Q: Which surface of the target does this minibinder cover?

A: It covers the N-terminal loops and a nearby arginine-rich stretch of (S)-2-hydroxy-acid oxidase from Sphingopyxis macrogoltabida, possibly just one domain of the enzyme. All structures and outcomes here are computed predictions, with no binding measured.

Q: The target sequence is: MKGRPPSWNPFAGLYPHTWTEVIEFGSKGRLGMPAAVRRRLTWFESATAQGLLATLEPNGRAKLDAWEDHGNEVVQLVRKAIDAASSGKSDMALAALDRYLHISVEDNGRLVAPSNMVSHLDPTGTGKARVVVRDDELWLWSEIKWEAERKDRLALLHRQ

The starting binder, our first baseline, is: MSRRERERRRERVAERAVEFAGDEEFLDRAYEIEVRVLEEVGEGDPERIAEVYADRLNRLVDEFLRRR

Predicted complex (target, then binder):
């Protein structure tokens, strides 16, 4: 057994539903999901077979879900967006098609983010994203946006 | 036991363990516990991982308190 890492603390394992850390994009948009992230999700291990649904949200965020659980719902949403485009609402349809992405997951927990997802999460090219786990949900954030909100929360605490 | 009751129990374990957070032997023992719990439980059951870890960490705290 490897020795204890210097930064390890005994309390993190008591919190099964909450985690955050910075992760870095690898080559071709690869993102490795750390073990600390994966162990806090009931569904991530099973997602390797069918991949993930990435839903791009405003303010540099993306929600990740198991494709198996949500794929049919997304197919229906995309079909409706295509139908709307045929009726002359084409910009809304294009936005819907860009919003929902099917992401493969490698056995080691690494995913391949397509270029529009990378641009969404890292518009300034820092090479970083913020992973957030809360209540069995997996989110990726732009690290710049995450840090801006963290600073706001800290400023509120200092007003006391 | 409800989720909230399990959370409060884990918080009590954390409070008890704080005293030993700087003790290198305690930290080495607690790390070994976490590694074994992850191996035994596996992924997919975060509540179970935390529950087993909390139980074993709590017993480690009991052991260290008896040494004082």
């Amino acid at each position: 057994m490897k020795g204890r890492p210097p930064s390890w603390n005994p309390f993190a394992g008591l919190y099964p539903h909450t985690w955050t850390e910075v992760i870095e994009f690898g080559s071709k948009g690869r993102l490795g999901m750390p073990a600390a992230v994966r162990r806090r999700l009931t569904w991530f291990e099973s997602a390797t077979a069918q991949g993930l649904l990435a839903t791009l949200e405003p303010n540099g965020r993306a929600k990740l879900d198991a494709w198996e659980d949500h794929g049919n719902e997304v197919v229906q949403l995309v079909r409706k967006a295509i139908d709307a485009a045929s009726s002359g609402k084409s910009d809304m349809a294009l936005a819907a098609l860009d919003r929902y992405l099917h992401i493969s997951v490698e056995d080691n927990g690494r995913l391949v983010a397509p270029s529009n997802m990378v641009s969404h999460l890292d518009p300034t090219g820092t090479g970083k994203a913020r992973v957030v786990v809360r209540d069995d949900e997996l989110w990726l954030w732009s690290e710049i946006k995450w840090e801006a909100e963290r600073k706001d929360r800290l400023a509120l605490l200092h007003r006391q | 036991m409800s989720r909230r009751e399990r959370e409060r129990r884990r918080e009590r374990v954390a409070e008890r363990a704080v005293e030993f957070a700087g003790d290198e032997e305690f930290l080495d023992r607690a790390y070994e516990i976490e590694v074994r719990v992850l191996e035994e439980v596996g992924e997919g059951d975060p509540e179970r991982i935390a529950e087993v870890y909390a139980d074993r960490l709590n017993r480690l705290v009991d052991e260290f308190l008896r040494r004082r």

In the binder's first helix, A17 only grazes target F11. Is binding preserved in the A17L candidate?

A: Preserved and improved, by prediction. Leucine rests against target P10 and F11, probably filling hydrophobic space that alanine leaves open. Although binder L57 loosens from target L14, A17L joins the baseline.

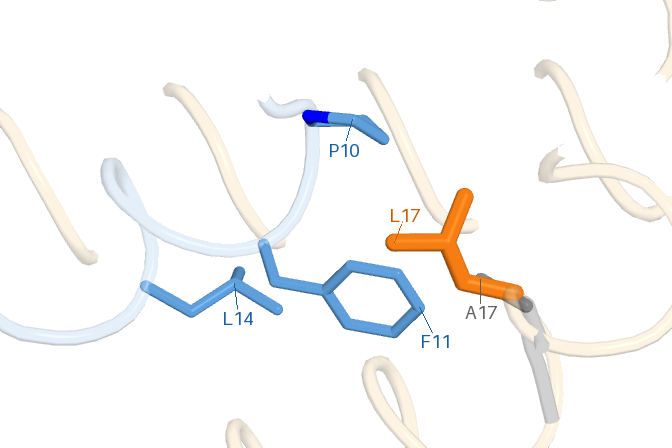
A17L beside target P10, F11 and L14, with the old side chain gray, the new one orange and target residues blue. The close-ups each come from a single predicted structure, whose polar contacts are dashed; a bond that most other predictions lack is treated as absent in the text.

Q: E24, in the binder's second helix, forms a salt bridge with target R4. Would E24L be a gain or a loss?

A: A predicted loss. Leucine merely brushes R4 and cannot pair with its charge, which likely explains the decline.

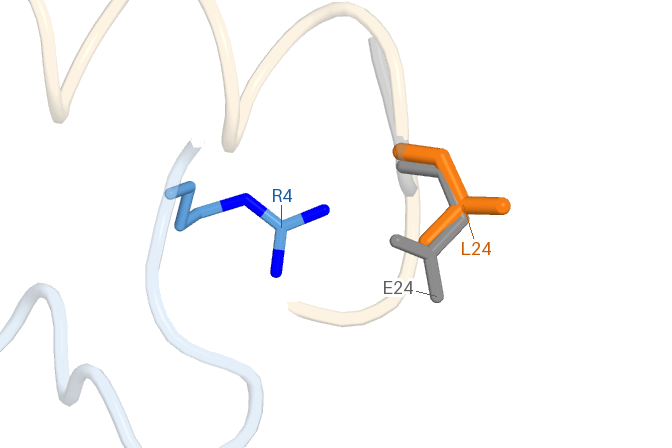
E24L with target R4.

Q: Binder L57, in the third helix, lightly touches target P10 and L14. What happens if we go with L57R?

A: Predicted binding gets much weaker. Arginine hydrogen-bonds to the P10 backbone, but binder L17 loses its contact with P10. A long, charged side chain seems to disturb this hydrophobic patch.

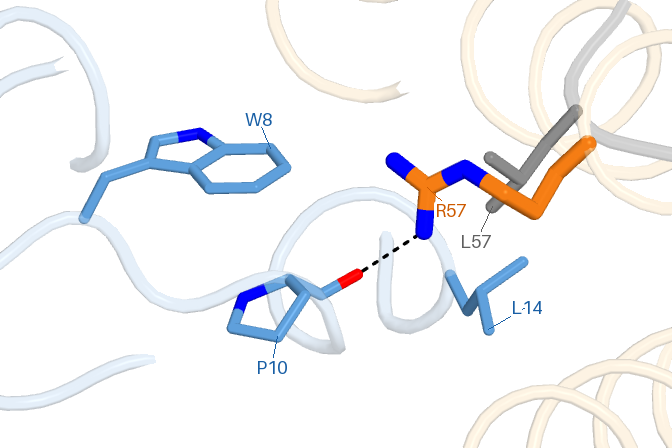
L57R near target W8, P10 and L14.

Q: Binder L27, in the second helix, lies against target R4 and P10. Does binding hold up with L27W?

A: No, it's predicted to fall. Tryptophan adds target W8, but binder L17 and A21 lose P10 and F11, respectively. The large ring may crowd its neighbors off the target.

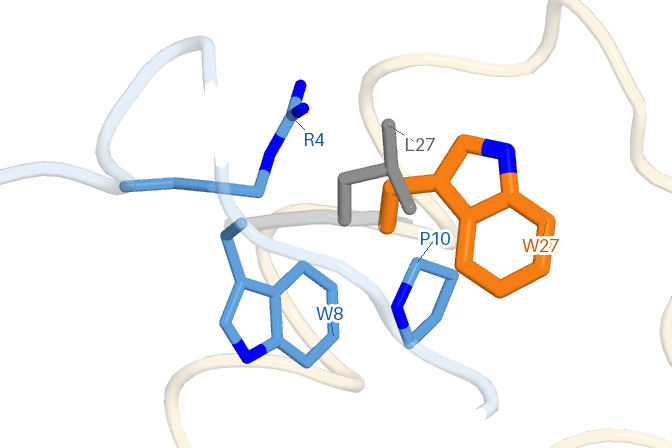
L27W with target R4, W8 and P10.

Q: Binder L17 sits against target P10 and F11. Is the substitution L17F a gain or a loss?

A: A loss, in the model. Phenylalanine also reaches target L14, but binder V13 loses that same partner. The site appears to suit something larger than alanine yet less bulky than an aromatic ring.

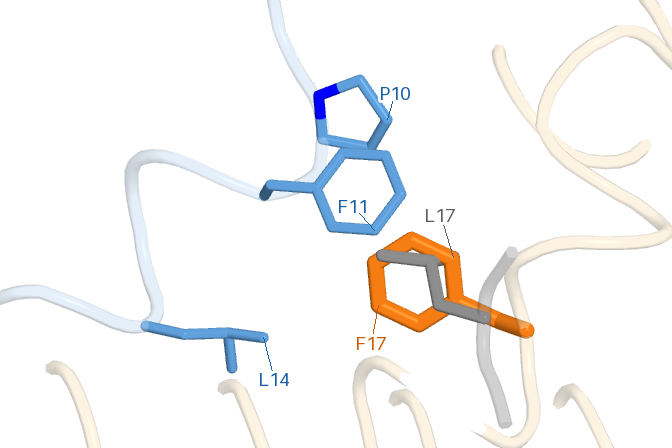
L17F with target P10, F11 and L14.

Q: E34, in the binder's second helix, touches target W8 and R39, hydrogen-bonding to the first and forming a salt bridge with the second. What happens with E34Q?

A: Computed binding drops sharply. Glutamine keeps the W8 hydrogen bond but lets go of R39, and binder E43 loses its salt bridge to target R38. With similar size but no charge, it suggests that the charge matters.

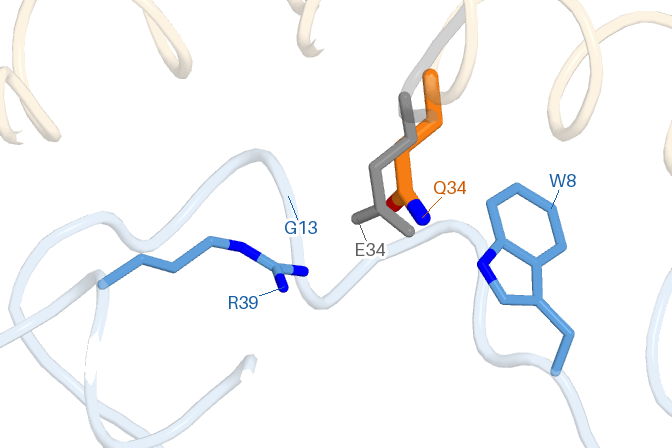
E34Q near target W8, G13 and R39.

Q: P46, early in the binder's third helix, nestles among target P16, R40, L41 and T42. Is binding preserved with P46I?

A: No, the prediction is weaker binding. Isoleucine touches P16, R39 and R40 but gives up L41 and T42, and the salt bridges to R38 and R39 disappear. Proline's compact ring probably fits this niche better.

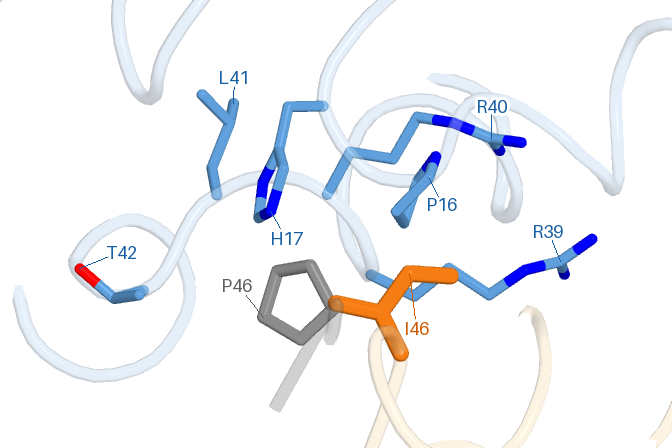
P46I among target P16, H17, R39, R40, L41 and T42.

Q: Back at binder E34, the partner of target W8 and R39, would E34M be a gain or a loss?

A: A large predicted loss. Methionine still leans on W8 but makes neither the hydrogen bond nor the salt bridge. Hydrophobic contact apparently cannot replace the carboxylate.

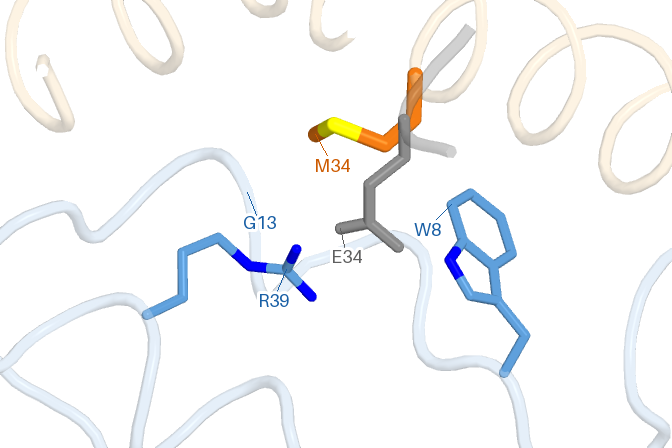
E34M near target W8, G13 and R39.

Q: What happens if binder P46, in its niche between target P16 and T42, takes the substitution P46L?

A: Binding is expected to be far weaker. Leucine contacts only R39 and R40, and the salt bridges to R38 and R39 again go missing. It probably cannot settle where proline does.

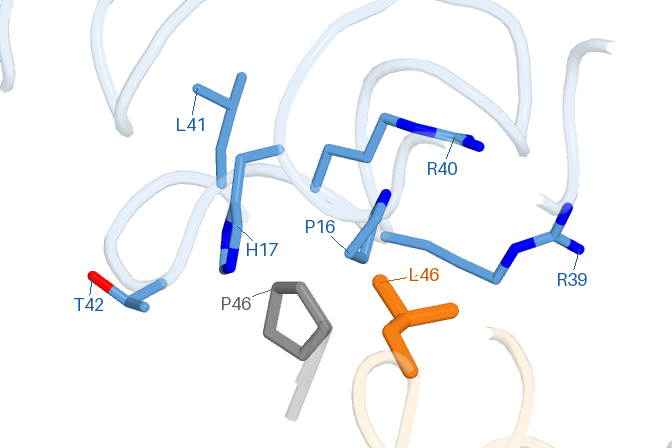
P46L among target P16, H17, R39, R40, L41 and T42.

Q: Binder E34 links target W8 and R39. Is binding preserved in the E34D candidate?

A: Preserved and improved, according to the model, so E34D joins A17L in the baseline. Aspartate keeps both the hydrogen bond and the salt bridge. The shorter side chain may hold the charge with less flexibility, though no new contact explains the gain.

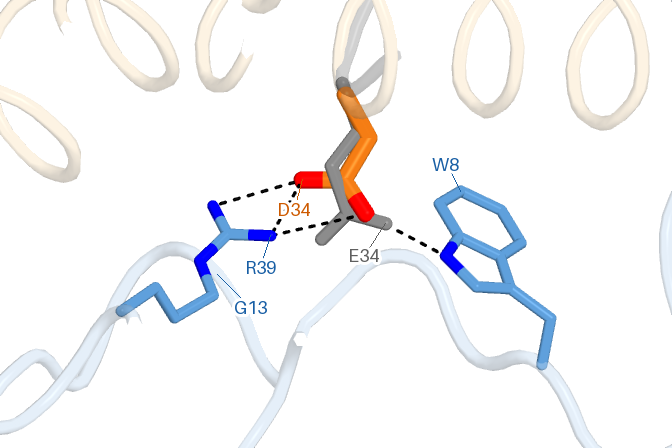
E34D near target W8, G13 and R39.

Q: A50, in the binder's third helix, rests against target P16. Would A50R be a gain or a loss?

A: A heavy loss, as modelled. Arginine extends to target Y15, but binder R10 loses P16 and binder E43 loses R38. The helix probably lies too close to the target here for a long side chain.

_ACTIVITY_:
I'd like every line with the string "hold" copied from the listing.

_RESPONSE AREA_:
Q: Binder L27, in the second helix, lies against target R4 and P10. Does binding hold up with L27W?
A: Preserved and improved, according to the model, so E34D joins A17L in the baseline. Aspartate keeps both the hydrogen bond and the salt bridge. The shorter side chain may hold the charge with less flexibility, though no new contact explains the gain.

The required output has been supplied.